> _TASK OBJECTIVE_:
Scan the lines below for "laid" and copy the matches.

--------------------------------------------------

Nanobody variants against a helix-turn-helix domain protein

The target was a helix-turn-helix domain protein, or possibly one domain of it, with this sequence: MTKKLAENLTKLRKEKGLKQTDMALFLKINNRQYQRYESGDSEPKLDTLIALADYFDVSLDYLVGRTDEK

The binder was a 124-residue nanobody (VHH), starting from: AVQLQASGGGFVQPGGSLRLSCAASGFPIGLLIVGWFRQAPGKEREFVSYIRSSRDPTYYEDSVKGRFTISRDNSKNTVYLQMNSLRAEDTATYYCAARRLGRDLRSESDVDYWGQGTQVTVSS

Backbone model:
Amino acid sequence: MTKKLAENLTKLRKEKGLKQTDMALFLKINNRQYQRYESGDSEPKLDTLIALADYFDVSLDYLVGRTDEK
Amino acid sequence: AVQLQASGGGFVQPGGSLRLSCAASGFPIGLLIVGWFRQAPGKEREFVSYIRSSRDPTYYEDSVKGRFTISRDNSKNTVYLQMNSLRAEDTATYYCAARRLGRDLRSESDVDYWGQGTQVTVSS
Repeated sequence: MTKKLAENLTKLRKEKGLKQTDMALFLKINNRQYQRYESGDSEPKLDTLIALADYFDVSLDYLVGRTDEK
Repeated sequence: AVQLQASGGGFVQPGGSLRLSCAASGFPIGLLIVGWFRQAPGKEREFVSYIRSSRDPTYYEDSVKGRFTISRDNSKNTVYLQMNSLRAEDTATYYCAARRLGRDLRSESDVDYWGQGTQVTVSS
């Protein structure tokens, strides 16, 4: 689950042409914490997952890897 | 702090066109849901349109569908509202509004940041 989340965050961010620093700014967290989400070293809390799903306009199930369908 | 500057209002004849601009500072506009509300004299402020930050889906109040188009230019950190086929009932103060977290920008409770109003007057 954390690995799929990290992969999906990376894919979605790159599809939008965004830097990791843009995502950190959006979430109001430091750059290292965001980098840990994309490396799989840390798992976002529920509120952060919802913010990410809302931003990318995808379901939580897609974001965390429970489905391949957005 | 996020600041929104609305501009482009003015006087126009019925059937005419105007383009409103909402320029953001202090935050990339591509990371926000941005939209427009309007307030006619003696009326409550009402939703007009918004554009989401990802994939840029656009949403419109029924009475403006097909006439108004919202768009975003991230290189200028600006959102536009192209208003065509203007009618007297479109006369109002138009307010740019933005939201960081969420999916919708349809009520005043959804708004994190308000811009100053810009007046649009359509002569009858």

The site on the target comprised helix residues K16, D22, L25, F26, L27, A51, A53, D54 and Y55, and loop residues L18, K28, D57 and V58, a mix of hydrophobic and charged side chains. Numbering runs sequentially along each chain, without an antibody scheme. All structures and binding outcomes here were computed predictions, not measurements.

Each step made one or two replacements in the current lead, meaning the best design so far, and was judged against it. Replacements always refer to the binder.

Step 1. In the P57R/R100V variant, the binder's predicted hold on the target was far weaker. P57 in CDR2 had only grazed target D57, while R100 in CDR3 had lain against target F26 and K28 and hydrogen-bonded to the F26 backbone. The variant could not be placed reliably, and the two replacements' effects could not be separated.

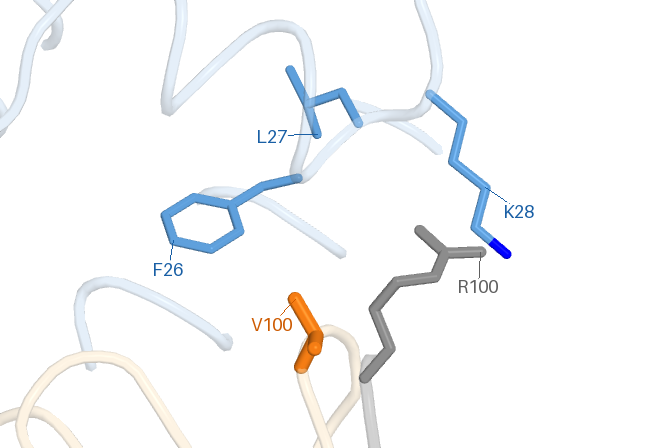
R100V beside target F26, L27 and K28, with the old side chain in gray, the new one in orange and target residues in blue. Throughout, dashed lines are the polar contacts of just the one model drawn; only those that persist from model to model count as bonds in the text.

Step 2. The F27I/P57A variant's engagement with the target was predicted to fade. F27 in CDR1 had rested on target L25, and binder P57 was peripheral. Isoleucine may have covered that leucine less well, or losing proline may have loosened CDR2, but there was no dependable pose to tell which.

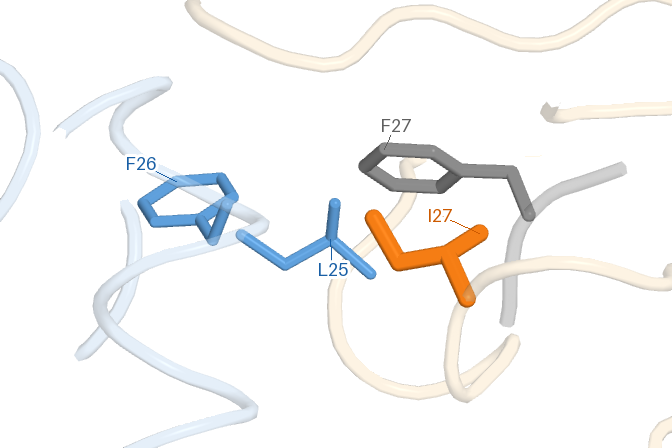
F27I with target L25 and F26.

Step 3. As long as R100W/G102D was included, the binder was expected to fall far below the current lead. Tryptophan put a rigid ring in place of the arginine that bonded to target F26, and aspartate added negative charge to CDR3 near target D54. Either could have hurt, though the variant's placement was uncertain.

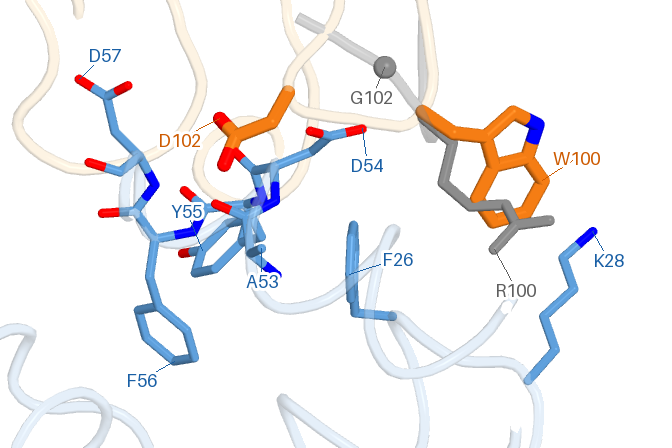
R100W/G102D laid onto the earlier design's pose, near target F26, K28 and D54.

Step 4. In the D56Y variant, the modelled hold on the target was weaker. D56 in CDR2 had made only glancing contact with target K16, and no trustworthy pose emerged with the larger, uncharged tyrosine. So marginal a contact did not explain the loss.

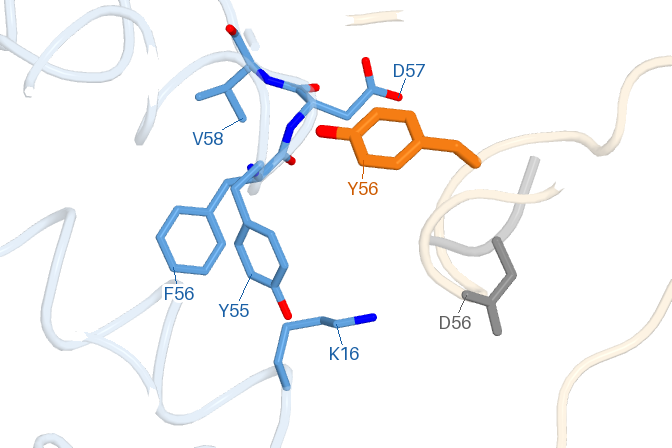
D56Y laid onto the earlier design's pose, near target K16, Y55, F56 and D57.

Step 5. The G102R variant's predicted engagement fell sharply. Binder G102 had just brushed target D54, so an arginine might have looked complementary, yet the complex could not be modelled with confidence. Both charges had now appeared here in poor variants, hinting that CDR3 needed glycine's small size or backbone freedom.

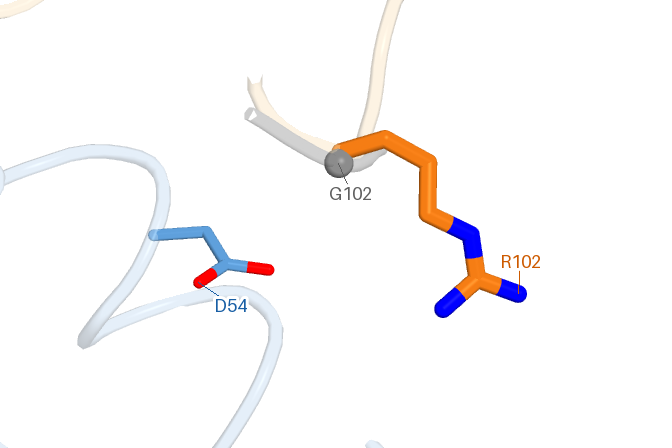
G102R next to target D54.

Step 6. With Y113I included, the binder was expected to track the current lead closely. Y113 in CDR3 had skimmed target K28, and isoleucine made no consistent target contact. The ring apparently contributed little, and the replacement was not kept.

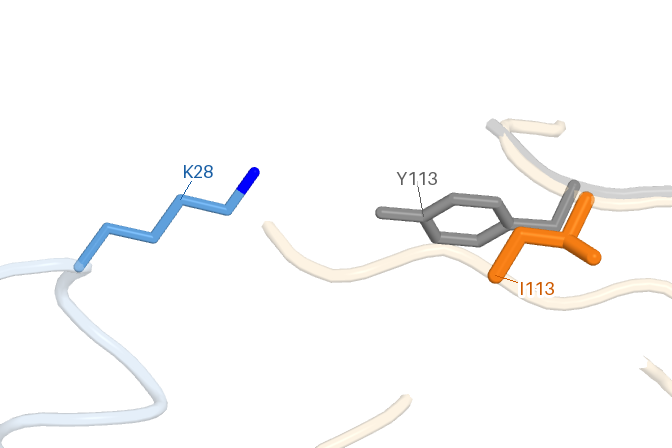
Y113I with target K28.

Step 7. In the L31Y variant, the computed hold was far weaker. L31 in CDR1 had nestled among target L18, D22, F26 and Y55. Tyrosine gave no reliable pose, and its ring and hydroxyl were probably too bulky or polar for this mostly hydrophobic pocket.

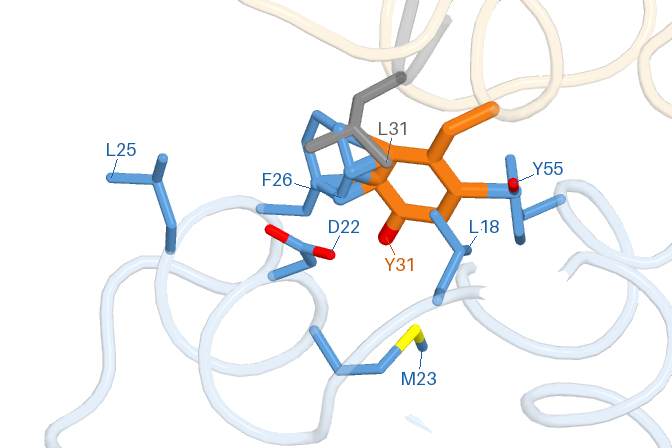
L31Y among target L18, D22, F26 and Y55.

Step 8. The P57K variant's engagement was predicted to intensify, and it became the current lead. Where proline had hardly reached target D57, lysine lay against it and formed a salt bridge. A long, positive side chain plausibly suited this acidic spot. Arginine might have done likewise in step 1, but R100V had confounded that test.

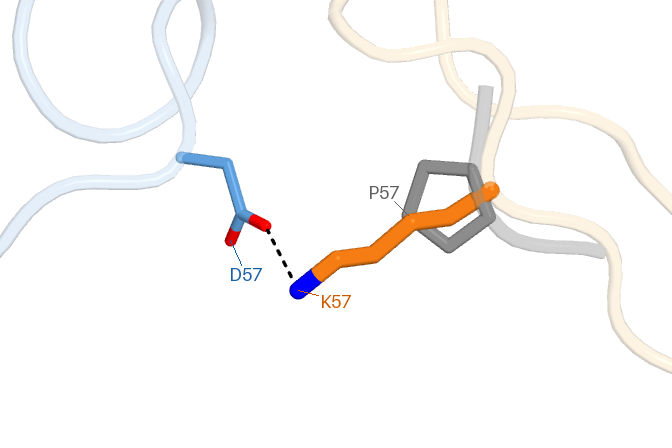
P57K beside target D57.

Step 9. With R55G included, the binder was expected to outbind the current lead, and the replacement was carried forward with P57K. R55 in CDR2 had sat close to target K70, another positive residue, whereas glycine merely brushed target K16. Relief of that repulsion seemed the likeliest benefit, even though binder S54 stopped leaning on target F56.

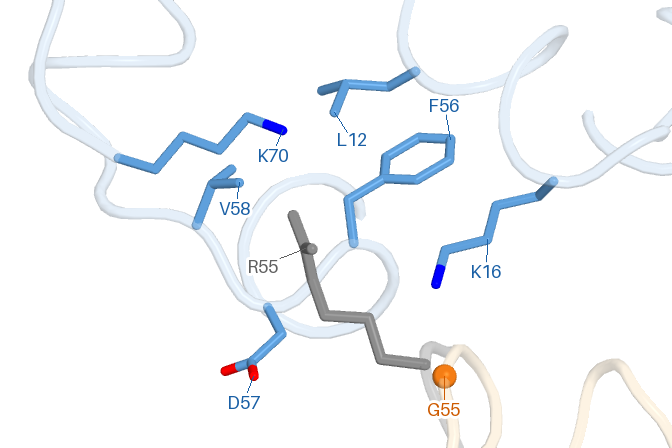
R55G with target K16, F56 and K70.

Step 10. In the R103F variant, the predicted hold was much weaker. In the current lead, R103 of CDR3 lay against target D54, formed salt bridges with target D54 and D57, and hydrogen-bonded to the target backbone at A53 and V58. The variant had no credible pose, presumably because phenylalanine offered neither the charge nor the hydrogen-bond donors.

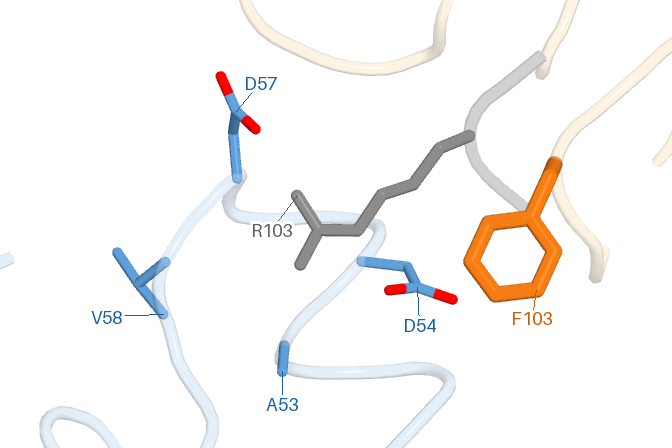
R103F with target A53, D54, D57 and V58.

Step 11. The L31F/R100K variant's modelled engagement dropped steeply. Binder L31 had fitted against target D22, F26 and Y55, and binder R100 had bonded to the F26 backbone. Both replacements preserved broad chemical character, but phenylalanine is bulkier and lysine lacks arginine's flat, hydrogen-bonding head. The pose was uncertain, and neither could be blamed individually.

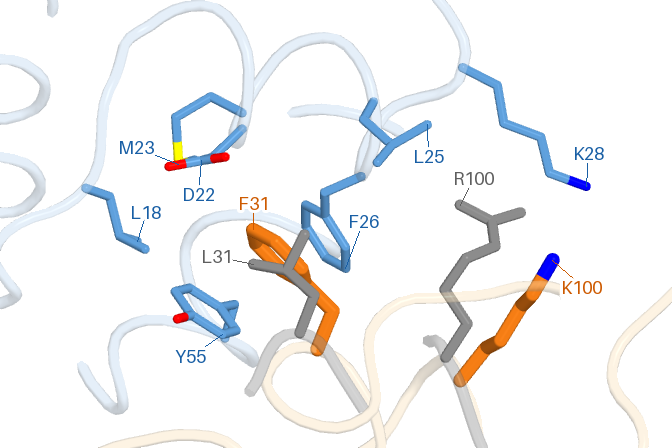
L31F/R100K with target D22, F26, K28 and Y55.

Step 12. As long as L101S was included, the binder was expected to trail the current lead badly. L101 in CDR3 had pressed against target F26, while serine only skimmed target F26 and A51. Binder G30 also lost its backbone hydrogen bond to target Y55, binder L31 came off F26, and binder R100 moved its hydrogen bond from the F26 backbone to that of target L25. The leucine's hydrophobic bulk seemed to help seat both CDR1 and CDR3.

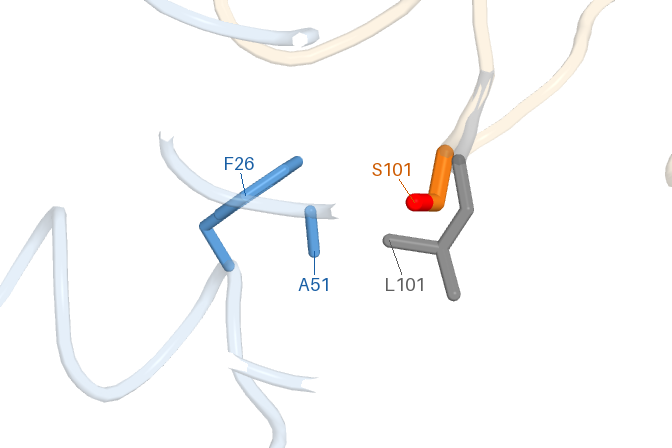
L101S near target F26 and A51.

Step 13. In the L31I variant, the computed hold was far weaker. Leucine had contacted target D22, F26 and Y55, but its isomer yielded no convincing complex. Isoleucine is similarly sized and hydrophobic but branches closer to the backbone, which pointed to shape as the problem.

--------------------------------------------------

> _OUTPUT OF THE EXERCISE_:
R100W/G102D laid onto the earlier design's pose, near target F26, K28 and D54.
D56Y laid onto the earlier design's pose, near target K16, Y55, F56 and D57.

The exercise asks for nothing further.